# [Requirement]
Where the material below has a line containing "acid at each", start repeating exactly, and keep going through the line containing "## Mutant 1: Ile20Val", with no other lines.
▼▼▼
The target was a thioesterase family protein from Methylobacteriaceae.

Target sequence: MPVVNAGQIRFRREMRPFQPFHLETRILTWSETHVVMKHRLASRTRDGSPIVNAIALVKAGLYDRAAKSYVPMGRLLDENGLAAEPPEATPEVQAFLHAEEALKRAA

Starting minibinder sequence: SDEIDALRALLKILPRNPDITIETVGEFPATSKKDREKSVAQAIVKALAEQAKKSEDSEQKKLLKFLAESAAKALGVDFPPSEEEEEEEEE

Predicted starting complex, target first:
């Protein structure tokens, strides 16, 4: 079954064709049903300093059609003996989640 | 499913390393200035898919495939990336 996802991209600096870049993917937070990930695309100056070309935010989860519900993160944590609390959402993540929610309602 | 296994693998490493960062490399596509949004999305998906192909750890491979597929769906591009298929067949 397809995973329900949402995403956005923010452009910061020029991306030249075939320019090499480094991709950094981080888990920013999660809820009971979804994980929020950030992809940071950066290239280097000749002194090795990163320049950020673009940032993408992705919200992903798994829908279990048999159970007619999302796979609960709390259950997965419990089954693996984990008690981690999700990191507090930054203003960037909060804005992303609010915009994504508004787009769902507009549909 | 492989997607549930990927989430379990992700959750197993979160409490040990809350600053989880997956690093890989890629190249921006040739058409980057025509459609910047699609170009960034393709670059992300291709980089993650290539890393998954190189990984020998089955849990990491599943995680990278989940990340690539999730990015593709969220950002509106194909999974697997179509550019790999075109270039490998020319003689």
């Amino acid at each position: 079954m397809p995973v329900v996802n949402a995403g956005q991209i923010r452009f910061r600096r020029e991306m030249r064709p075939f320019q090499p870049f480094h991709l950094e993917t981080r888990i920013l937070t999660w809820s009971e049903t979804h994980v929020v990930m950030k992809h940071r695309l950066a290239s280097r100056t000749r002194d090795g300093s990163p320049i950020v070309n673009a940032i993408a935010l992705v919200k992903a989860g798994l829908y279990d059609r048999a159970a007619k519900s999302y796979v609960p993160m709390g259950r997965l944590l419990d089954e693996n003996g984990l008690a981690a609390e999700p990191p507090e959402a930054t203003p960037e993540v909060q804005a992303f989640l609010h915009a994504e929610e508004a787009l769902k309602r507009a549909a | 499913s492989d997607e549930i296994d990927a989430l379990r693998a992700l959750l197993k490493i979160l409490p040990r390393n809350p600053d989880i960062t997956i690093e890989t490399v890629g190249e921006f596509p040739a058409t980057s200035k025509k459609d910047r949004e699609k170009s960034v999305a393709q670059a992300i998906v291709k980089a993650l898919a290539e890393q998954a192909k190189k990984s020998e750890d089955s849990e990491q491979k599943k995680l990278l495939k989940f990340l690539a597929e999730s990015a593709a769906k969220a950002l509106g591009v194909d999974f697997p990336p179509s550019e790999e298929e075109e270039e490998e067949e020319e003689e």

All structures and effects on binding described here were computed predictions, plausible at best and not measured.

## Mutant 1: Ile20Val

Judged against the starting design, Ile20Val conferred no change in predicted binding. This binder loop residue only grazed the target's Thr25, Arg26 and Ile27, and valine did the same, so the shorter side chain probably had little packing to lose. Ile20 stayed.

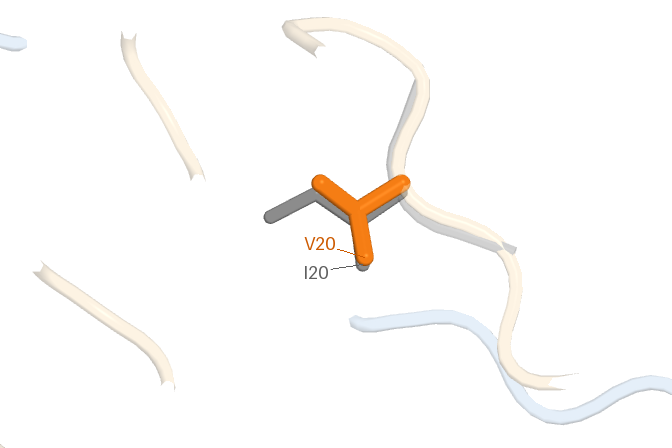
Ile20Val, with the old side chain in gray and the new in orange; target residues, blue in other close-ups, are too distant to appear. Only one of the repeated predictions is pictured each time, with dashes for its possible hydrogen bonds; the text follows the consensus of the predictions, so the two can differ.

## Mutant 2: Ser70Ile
▲▲▲
# [Reply to the task]
């Amino acid at each position: 079954m397809p995973v329900v996802n949402a995403g956005q991209i923010r452009f910061r600096r020029e991306m030249r064709p075939f320019q090499p870049f480094h991709l950094e993917t981080r888990i920013l937070t999660w809820s009971e049903t979804h994980v929020v990930m950030k992809h940071r695309l950066a290239s280097r100056t000749r002194d090795g300093s990163p320049i950020v070309n673009a940032i993408a935010l992705v919200k992903a989860g798994l829908y279990d059609r048999a159970a007619k519900s999302y796979v609960p993160m709390g259950r997965l944590l419990d089954e693996n003996g984990l008690a981690a609390e999700p990191p507090e959402a930054t203003p960037e993540v909060q804005a992303f989640l609010h915009a994504e929610e508004a787009l769902k309602r507009a549909a | 499913s492989d997607e549930i296994d990927a989430l379990r693998a992700l959750l197993k490493i979160l409490p040990r390393n809350p600053d989880i960062t997956i690093e890989t490399v890629g190249e921006f596509p040739a058409t980057s200035k025509k459609d910047r949004e699609k170009s960034v999305a393709q670059a992300i998906v291709k980089a993650l898919a290539e890393q998954a192909k190189k990984s020998e750890d089955s849990e990491q491979k599943k995680l990278l495939k989940f990340l690539a597929e999730s990015a593709a769906k969220a950002l509106g591009v194909d999974f697997p990336p179509s550019e790999e298929e075109e270039e490998e067949e020319e003689e």

All structures and effects on binding described here were computed predictions, plausible at best and not measured.

## Mutant 1: Ile20Val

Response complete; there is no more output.